A few minutes after she walked away, a tall, Italian man walked up and introduced himself. “Hello, my name is Daniel, I will be your waiter. Is this your first time eating here?”

“Yes.,” I replied.

“Okay. Would you like any recommendations?”

“Sure! But, uh, sono vegetariano. No carne, no pesce.”

“Ah! Okay, well, this one is good.” He pointed to one with mozzarella di buffala, fresh cherry tomatoes, and sun dried tomatoes.

“Okay.,” I said.

“You want to have that one?, ” he replied.

“Sure! But can I also get the bruschetta?”

“Of course.,” he replied.

As he walked away, I continued watching the projection on the wall. I watched each of the three men as they prepared pizza after pizza. The man closest to the camera was pressing out the dough. He wasn’t pressing them into large circles, as I had seen other people do in the past, but he was doing two passes, in a straight line, across the pizza.
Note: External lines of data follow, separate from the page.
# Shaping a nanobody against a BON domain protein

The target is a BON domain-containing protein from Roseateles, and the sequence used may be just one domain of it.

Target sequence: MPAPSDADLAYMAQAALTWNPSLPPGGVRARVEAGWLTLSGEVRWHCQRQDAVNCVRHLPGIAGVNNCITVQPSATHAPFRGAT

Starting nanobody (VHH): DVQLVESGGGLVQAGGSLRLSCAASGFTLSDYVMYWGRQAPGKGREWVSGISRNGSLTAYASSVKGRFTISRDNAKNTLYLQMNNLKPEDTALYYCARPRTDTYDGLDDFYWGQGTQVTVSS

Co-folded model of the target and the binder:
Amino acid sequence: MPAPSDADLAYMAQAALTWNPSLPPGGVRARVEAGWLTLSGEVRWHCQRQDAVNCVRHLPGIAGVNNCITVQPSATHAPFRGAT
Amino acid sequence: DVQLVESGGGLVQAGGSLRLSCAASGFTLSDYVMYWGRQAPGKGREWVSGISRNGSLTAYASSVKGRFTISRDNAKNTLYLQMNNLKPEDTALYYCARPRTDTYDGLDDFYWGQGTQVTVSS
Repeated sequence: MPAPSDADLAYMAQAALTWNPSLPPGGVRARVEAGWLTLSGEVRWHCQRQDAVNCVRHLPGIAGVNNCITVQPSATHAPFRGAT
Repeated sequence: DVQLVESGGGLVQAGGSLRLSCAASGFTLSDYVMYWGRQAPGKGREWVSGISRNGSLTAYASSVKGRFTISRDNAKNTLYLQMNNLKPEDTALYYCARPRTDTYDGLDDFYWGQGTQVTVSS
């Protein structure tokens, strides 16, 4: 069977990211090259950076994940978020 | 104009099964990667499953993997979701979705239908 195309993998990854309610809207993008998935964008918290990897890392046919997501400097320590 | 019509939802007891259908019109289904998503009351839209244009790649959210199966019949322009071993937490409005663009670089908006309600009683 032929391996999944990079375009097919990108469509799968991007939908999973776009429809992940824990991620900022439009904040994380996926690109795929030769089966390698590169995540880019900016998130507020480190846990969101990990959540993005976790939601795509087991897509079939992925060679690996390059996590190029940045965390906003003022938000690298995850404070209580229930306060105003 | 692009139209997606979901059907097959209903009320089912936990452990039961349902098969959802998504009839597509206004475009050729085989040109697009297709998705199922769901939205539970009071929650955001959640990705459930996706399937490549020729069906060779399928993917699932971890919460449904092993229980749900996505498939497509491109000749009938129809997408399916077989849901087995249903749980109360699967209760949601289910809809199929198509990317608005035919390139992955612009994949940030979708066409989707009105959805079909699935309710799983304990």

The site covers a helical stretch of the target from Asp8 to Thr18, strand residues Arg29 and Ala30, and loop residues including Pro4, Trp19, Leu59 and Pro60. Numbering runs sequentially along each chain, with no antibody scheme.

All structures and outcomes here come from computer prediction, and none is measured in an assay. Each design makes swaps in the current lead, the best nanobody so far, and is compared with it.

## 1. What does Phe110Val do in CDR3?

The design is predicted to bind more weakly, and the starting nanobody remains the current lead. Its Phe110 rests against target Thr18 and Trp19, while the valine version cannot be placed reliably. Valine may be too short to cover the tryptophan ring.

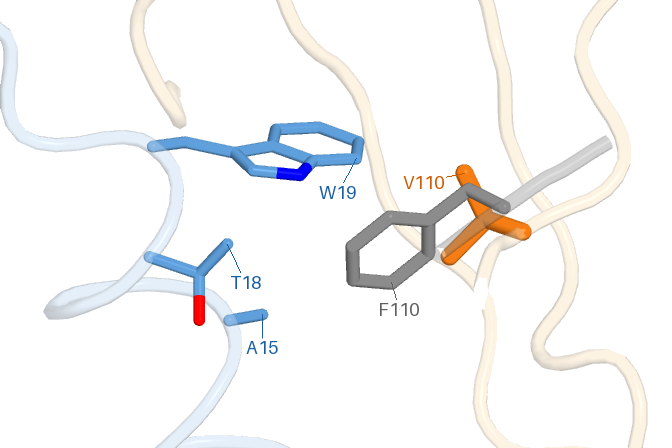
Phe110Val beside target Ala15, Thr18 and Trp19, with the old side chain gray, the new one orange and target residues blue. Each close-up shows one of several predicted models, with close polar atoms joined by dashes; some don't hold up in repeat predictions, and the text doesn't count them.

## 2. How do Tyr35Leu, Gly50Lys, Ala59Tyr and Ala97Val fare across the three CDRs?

Then, he’d briefly move the dough back and forth over his clinched fists before passing off the dough to the next person in the line. The next person would briefly stretch the dough a little more before applying the toppings and spreading out the pizza on the paddle, which the third man was holding.  Then, the third man would slide the pizza into the roaring oven before pulling out the previous pizza. I watched, mesmerized, lost in thought, until Daniel came back with my bruschetta.

The bruschetta was colorful, but unassuming. A small piece of toast with bright red tomatoes, minced basil, and olive oil. The flavor was intense, and the tomatoes tasted unlike any tomato I had ever had. They were incredibly sweet yet acidic. And the olive oil only elevated the flavors, but could also easily stand on its own. (I would later find out that the olive oil was made from locally grown olives and that you could only buy it in local shops.)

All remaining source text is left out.